For each matrix below, determine if it is singular by attempting Gaussian elimination. If singular, identify at which step the process fails and explain why:

a)

\[\begin{split} D_1 = \begin{bmatrix} 2 & 4 & 6 \\ 1 & 2 & 3 \\ 3 & 6 & 9 \end{bmatrix} \end{split}\]

b)

\[\begin{split} D_2 = \begin{bmatrix} 1 & 3 & 2 \\ 2 & 6 & 1 \\ 3 & 9 & 3 \end{bmatrix} \end{split}\]

c)

\[\begin{split} D_3 = \begin{bmatrix} 4 & 2 & 6 \\ 2 & 1 & 3 \\ 6 & 3 & 8 \end{bmatrix} \end{split}\]

Problem 9: Singularity Analysis#

Consider the family of matrices:

\[\begin{split} E(k) = \begin{bmatrix} 1 & 2 & 3 \\ 2 & 4 & 6 \\ 1 & k & 5 \end{bmatrix} \end{split}\]

a) For what values of \(k\) is \(E(k)\) singular? b) When \(E(k)\) is singular, describe what happens during Gaussian elimination. c) Use Gaussian elimination to show your reasoning.

Problem 10: Near-Singular Systems#

The matrix:

\[\begin{split} F = \begin{bmatrix} 1.0000 & 2.0000 & 3.0000 \\ 2.0000 & 4.0000 & 6.0001 \\ 3.0000 & 6.0000 & 9.0000 \end{bmatrix} \end{split}\]

is nearly singular (small perturbation of a singular matrix).

a) Apply Gaussian elimination to this matrix and observe what happens b) Discuss what numerical difficulties might arise when solving \(F\mathbf{x} = \mathbf{b}\) c) Compare with the exactly singular version where the \((2,3)\) entry is \(6.0000\)

Part V: Computational Efficiency Questions#

Problem 11: Algorithm Comparison#

You need to solve 50 different systems \(A\mathbf{x} = \mathbf{b}_i\) where \(A\) is the same \(100 \times 100\) matrix for all systems, but the right-hand sides \(\mathbf{b}_i\) vary.

a) Compare the total computational cost of:

  • Method 1: Solve each system independently using Gaussian elimination

  • Method 2: Compute \(A^{-1}\) once, then multiply \(A^{-1}\mathbf{b}_i\) for each system

  • Method 3: Compute LU factorization once, then solve using forward/back substitution

b) Which method is most efficient?
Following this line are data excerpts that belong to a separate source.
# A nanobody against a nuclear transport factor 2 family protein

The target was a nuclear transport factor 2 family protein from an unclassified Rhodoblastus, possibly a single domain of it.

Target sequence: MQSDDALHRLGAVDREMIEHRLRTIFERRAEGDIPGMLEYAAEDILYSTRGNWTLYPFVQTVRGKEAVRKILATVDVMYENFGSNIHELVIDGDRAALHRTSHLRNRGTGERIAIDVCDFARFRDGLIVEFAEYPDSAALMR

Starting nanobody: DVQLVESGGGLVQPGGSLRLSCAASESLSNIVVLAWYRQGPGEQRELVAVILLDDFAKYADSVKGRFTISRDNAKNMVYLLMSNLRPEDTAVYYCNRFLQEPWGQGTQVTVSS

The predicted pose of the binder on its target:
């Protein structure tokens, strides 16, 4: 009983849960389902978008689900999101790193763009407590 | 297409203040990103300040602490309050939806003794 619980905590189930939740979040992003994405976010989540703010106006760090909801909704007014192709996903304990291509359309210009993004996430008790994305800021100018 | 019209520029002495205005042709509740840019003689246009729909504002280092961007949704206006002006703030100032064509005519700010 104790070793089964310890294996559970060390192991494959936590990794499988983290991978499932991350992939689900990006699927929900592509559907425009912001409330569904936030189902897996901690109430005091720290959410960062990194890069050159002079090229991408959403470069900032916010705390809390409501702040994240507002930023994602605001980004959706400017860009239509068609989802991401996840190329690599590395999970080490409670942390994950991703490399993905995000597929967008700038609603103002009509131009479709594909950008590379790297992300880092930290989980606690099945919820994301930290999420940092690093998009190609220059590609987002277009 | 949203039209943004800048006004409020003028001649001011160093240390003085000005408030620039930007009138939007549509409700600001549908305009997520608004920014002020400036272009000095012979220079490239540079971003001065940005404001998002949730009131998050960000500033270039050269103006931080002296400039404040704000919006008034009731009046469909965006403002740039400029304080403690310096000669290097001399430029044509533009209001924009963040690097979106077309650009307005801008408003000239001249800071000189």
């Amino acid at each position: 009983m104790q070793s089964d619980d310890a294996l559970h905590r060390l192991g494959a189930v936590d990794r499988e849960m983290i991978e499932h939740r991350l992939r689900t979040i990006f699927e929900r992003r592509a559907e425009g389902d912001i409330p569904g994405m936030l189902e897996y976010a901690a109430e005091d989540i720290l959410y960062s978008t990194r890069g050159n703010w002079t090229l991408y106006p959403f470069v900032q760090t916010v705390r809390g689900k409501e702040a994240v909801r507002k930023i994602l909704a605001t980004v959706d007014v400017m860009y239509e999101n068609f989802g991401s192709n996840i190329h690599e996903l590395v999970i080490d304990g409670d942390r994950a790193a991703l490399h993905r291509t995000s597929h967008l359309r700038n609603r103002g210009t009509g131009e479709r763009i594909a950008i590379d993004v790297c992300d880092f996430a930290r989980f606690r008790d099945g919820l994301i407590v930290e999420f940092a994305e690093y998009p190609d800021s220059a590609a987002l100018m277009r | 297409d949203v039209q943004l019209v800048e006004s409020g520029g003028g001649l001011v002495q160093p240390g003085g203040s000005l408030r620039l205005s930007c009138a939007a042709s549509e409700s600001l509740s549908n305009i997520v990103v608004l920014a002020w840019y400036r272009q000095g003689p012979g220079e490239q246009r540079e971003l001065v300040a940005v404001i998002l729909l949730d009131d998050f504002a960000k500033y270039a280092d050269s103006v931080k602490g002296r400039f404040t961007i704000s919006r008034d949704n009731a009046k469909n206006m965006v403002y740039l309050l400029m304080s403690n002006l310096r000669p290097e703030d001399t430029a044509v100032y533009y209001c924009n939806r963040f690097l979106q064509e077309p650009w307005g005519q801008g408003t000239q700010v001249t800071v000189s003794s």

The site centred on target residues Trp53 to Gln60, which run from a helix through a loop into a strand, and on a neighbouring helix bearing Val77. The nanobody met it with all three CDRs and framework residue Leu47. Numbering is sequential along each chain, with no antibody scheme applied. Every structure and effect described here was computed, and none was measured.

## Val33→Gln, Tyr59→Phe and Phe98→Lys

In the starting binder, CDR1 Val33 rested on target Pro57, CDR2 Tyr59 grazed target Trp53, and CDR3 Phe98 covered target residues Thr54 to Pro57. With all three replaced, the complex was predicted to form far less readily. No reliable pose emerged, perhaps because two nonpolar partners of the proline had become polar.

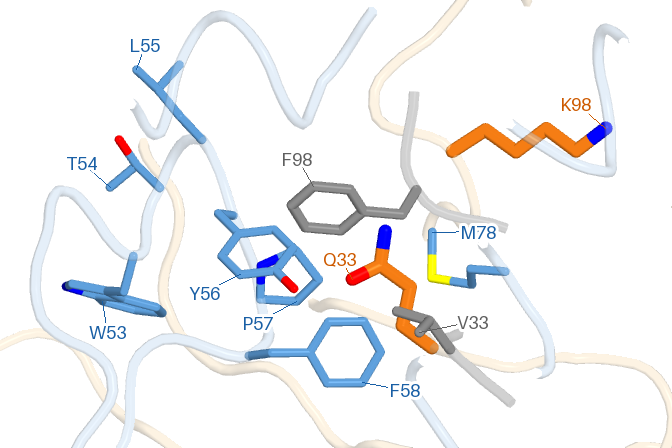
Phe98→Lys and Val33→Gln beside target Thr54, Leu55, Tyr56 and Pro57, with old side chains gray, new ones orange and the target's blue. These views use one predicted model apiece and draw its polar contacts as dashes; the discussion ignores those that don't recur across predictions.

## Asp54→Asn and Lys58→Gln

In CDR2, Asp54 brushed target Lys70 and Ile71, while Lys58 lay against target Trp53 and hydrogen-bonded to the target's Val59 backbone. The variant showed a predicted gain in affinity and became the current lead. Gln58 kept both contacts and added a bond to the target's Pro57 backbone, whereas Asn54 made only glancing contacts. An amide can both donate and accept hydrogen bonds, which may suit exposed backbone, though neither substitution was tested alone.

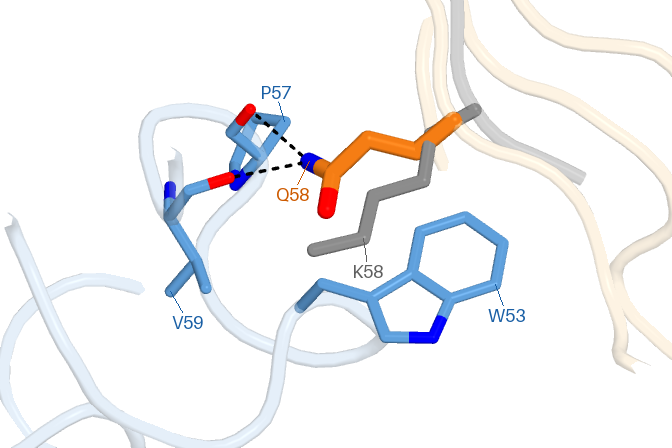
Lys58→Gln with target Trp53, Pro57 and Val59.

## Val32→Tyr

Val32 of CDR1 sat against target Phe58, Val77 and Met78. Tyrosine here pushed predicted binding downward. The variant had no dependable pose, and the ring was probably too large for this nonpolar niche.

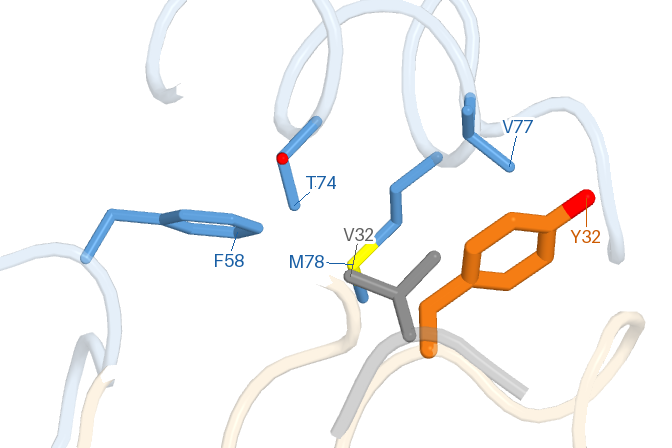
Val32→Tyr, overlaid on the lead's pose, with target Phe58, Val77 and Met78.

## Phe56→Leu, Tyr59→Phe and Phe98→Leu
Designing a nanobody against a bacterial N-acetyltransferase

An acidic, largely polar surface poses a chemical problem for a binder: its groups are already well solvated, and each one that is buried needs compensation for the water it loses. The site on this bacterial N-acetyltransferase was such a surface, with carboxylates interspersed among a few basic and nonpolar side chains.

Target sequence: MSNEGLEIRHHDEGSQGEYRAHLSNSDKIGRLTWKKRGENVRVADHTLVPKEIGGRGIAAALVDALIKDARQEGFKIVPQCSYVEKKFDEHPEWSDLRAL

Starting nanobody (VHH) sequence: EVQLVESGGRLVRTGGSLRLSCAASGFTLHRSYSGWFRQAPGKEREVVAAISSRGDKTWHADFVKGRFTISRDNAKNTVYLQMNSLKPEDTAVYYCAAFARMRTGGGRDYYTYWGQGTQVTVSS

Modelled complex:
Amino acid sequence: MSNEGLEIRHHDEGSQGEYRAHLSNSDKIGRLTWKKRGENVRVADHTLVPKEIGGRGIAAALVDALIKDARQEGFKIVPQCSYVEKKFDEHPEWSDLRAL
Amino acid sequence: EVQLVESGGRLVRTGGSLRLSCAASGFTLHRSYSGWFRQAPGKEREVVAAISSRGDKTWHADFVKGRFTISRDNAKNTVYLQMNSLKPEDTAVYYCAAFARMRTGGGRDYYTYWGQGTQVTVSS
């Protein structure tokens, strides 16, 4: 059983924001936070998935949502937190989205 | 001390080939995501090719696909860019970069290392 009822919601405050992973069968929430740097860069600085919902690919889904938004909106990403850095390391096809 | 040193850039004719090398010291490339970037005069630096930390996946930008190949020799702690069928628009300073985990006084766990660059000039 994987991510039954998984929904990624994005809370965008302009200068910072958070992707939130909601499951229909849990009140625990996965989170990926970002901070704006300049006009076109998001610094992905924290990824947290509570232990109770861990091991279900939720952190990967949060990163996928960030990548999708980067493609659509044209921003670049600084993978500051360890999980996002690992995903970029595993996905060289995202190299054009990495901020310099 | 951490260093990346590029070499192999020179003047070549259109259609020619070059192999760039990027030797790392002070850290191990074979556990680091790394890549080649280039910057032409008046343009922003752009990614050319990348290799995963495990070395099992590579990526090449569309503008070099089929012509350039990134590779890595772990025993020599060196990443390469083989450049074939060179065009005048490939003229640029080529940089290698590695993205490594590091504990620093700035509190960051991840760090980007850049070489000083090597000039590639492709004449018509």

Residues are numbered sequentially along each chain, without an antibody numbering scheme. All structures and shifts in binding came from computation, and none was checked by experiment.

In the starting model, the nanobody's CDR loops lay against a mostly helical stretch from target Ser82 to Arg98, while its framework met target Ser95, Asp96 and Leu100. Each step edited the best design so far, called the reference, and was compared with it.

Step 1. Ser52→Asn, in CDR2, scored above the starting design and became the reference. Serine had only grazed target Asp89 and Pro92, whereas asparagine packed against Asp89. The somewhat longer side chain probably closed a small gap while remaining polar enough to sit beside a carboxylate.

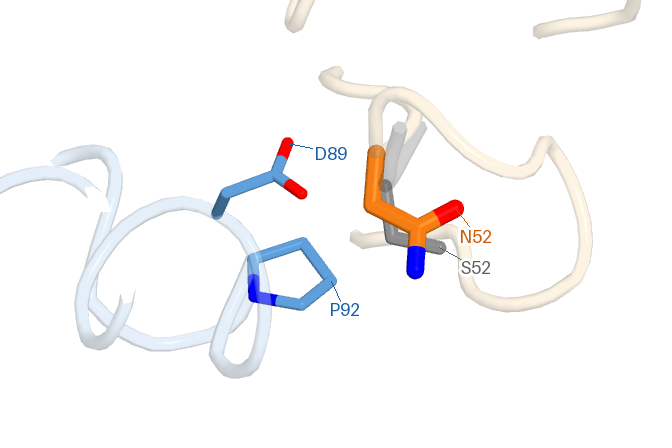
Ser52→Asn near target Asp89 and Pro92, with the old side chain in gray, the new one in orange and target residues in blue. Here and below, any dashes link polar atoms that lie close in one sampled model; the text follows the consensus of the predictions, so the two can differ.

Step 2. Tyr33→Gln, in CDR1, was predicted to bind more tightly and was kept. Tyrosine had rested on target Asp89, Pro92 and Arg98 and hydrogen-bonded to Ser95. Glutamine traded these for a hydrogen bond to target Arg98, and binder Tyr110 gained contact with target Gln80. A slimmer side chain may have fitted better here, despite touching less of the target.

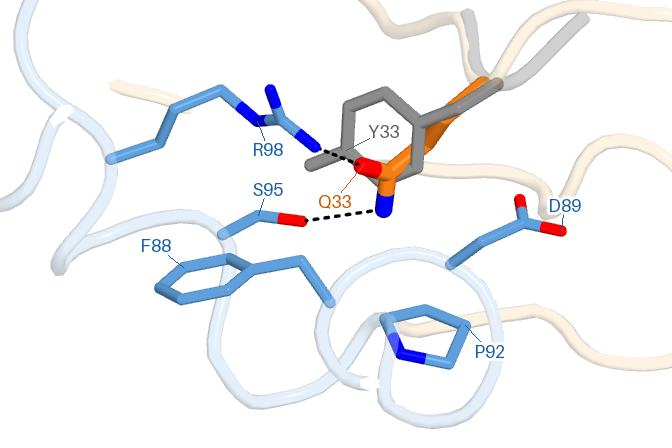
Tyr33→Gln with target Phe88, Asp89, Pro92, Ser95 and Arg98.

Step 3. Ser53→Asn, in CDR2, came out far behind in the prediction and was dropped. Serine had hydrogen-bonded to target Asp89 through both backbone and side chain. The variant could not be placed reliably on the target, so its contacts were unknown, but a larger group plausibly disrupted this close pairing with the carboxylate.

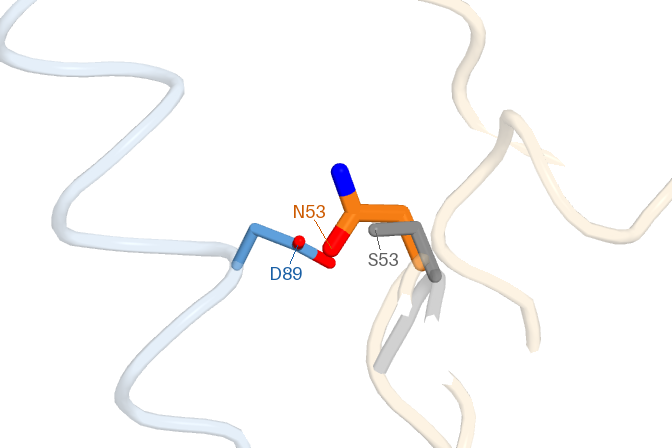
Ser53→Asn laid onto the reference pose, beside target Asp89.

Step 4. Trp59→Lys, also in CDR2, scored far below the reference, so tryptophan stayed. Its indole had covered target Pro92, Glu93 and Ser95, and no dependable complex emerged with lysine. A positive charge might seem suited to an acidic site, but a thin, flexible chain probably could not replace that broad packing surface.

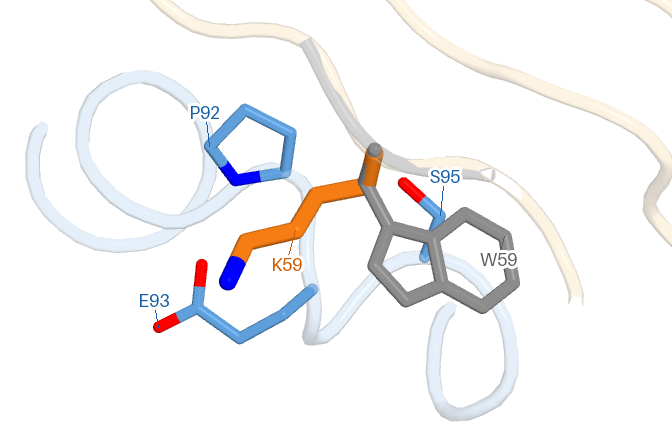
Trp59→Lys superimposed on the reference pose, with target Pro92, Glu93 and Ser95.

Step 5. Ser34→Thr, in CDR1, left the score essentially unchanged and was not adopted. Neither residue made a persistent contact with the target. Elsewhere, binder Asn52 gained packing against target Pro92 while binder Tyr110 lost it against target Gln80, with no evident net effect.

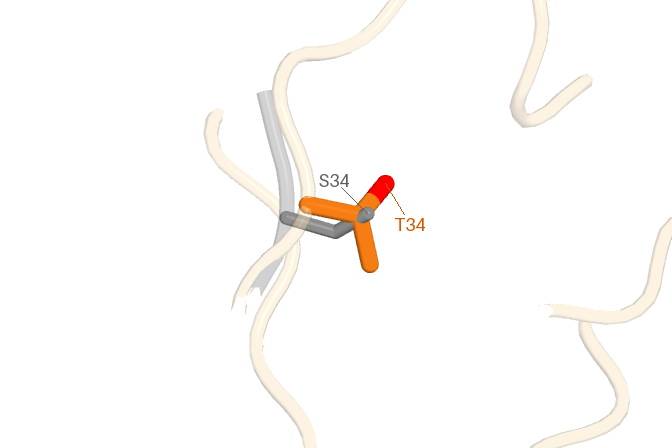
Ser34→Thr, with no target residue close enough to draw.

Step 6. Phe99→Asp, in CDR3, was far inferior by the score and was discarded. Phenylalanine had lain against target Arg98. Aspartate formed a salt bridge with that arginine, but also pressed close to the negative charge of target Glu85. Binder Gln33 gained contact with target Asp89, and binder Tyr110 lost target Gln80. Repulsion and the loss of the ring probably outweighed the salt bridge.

Justify your answer with flop counts.

Problem 12: Memory vs. Speed Trade-offs#

For a sparse \(1000 \times 1000\) matrix with only 5000 non-zero entries:

a) Estimate memory requirements for storing the matrix in:

  • Dense format

  • Compressed sparse row (CSR) format

b) How would sparsity affect the choice of solution algorithm for \(A\mathbf{x} = \mathbf{b}\)?